§ Exercise data:
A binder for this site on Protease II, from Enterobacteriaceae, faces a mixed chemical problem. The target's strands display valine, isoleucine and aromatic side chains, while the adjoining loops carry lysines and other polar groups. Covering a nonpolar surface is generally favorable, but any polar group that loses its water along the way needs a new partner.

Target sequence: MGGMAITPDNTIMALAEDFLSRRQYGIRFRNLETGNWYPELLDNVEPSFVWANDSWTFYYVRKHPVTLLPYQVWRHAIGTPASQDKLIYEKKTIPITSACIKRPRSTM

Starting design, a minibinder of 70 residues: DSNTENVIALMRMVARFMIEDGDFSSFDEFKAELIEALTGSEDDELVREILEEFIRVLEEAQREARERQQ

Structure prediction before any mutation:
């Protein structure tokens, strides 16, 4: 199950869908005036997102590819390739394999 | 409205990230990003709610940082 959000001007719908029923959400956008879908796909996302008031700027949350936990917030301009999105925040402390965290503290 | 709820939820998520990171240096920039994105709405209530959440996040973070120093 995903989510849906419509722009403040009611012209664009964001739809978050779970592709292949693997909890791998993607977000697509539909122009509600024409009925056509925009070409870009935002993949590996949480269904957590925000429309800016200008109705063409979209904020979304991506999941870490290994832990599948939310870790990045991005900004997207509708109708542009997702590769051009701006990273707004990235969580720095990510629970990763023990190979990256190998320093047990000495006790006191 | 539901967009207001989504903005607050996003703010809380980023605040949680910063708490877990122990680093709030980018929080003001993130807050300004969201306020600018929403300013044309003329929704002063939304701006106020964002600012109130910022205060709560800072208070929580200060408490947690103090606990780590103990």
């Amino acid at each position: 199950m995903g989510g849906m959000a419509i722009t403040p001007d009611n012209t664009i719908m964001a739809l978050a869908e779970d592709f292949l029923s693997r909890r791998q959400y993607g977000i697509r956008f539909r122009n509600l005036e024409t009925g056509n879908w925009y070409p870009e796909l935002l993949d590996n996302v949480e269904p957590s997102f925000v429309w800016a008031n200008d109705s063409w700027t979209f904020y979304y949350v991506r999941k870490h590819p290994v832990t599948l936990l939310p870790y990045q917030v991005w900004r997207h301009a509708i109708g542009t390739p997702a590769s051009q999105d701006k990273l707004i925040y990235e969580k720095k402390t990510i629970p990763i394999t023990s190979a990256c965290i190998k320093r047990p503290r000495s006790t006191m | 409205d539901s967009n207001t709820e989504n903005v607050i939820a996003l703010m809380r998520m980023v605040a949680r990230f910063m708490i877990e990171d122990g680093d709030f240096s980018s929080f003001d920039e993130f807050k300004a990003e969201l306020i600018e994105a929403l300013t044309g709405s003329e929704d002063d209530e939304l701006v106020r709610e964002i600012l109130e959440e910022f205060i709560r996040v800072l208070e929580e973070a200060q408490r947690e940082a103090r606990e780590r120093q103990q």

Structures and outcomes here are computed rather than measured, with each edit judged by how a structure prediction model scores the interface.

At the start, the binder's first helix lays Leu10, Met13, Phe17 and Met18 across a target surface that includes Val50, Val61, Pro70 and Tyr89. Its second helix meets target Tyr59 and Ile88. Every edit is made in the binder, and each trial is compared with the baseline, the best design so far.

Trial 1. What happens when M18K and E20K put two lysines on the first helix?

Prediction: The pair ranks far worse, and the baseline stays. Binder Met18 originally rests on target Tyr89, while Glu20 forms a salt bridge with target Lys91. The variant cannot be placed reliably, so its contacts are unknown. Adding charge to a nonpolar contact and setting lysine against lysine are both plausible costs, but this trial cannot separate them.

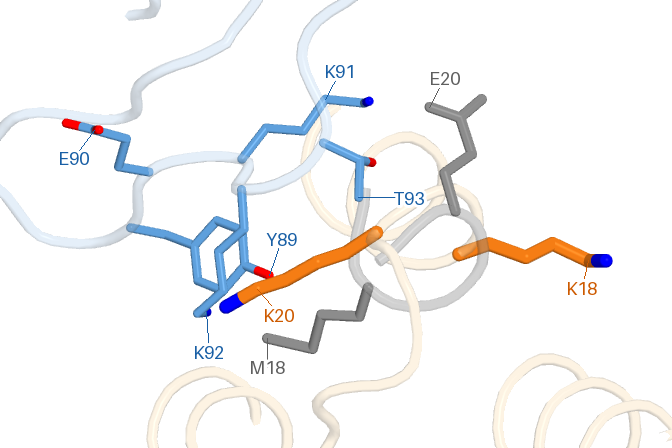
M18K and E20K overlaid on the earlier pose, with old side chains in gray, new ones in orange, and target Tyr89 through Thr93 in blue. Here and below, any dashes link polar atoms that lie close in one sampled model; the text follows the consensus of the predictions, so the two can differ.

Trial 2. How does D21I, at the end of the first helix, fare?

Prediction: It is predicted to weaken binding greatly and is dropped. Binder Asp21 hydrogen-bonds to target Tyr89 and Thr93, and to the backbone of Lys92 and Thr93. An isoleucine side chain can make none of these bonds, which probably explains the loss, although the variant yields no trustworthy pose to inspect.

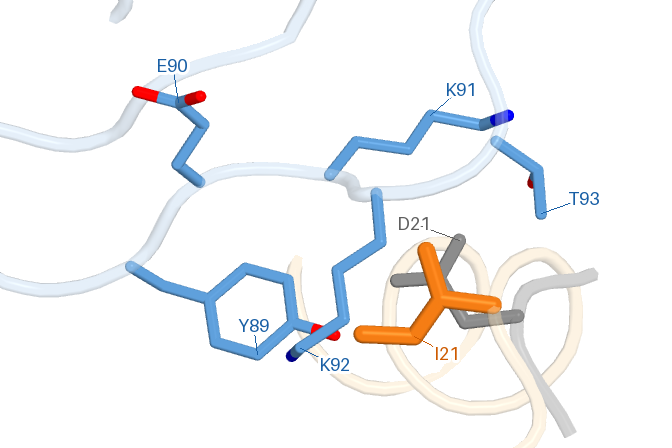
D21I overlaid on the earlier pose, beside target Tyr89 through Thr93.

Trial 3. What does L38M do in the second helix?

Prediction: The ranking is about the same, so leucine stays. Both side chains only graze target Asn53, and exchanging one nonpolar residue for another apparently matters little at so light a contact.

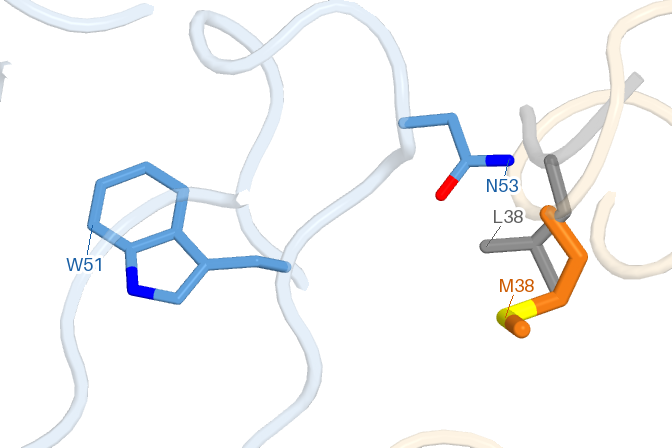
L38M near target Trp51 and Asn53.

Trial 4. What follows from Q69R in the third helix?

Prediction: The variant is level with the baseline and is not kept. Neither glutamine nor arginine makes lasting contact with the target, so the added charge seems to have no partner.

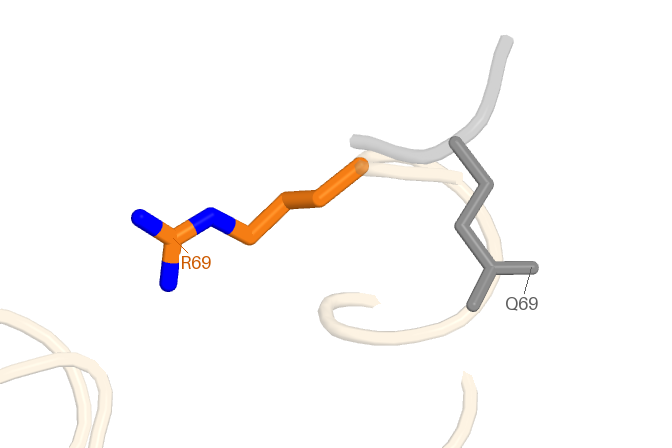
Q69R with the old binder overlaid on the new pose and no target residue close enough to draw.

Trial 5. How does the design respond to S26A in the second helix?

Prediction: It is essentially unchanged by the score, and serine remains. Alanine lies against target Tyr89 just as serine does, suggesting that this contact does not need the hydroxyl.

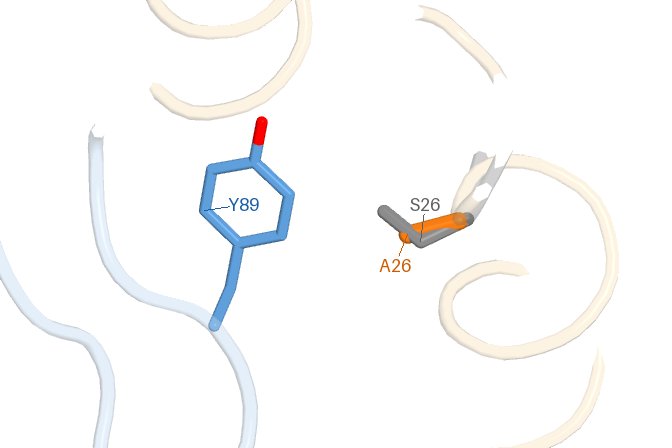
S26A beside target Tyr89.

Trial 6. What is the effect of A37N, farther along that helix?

§ Problem to work on: Please retype the listing in full, exactly as given, and skip every image.

§ Solved problem:
A binder for this site on Protease II, from Enterobacteriaceae, faces a mixed chemical problem. The target's strands display valine, isoleucine and aromatic side chains, while the adjoining loops carry lysines and other polar groups. Covering a nonpolar surface is generally favorable, but any polar group that loses its water along the way needs a new partner.

Target sequence: MGGMAITPDNTIMALAEDFLSRRQYGIRFRNLETGNWYPELLDNVEPSFVWANDSWTFYYVRKHPVTLLPYQVWRHAIGTPASQDKLIYEKKTIPITSACIKRPRSTM

Starting design, a minibinder of 70 residues: DSNTENVIALMRMVARFMIEDGDFSSFDEFKAELIEALTGSEDDELVREILEEFIRVLEEAQREARERQQ

Structure prediction before any mutation:
């Protein structure tokens, strides 16, 4: 199950869908005036997102590819390739394999 | 409205990230990003709610940082 959000001007719908029923959400956008879908796909996302008031700027949350936990917030301009999105925040402390965290503290 | 709820939820998520990171240096920039994105709405209530959440996040973070120093 995903989510849906419509722009403040009611012209664009964001739809978050779970592709292949693997909890791998993607977000697509539909122009509600024409009925056509925009070409870009935002993949590996949480269904957590925000429309800016200008109705063409979209904020979304991506999941870490290994832990599948939310870790990045991005900004997207509708109708542009997702590769051009701006990273707004990235969580720095990510629970990763023990190979990256190998320093047990000495006790006191 | 539901967009207001989504903005607050996003703010809380980023605040949680910063708490877990122990680093709030980018929080003001993130807050300004969201306020600018929403300013044309003329929704002063939304701006106020964002600012109130910022205060709560800072208070929580200060408490947690103090606990780590103990």
């Amino acid at each position: 199950m995903g989510g849906m959000a419509i722009t403040p001007d009611n012209t664009i719908m964001a739809l978050a869908e779970d592709f292949l029923s693997r909890r791998q959400y993607g977000i697509r956008f539909r122009n509600l005036e024409t009925g056509n879908w925009y070409p870009e796909l935002l993949d590996n996302v949480e269904p957590s997102f925000v429309w800016a008031n200008d109705s063409w700027t979209f904020y979304y949350v991506r999941k870490h590819p290994v832990t599948l936990l939310p870790y990045q917030v991005w900004r997207h301009a509708i109708g542009t390739p997702a590769s051009q999105d701006k990273l707004i925040y990235e969580k720095k402390t990510i629970p990763i394999t023990s190979a990256c965290i190998k320093r047990p503290r000495s006790t006191m | 409205d539901s967009n207001t709820e989504n903005v607050i939820a996003l703010m809380r998520m980023v605040a949680r990230f910063m708490i877990e990171d122990g680093d709030f240096s980018s929080f003001d920039e993130f807050k300004a990003e969201l306020i600018e994105a929403l300013t044309g709405s003329e929704d002063d209530e939304l701006v106020r709610e964002i600012l109130e959440e910022f205060i709560r996040v800072l208070e929580e973070a200060q408490r947690e940082a103090r606990e780590r120093q103990q």

Structures and outcomes here are computed rather than measured, with each edit judged by how a structure prediction model scores the interface.

At the start, the binder's first helix lays Leu10, Met13, Phe17 and Met18 across a target surface that includes Val50, Val61, Pro70 and Tyr89. Its second helix meets target Tyr59 and Ile88. Every edit is made in the binder, and each trial is compared with the baseline, the best design so far.

Trial 1. What happens when M18K and E20K put two lysines on the first helix?

Prediction: The pair ranks far worse, and the baseline stays. Binder Met18 originally rests on target Tyr89, while Glu20 forms a salt bridge with target Lys91. The variant cannot be placed reliably, so its contacts are unknown. Adding charge to a nonpolar contact and setting lysine against lysine are both plausible costs, but this trial cannot separate them.

M18K and E20K overlaid on the earlier pose, with old side chains in gray, new ones in orange, and target Tyr89 through Thr93 in blue. Here and below, any dashes link polar atoms that lie close in one sampled model; the text follows the consensus of the predictions, so the two can differ.

Trial 2. How does D21I, at the end of the first helix, fare?

Prediction: It is predicted to weaken binding greatly and is dropped. Binder Asp21 hydrogen-bonds to target Tyr89 and Thr93, and to the backbone of Lys92 and Thr93. An isoleucine side chain can make none of these bonds, which probably explains the loss, although the variant yields no trustworthy pose to inspect.

D21I overlaid on the earlier pose, beside target Tyr89 through Thr93.

Trial 3. What does L38M do in the second helix?

Prediction: The ranking is about the same, so leucine stays. Both side chains only graze target Asn53, and exchanging one nonpolar residue for another apparently matters little at so light a contact.

L38M near target Trp51 and Asn53.

Trial 4. What follows from Q69R in the third helix?

Prediction: The variant is level with the baseline and is not kept. Neither glutamine nor arginine makes lasting contact with the target, so the added charge seems to have no partner.

Q69R with the old binder overlaid on the new pose and no target residue close enough to draw.

Trial 5. How does the design respond to S26A in the second helix?

Prediction: It is essentially unchanged by the score, and serine remains. Alanine lies against target Tyr89 just as serine does, suggesting that this contact does not need the hydroxyl.

S26A beside target Tyr89.

Trial 6. What is the effect of A37N, farther along that helix?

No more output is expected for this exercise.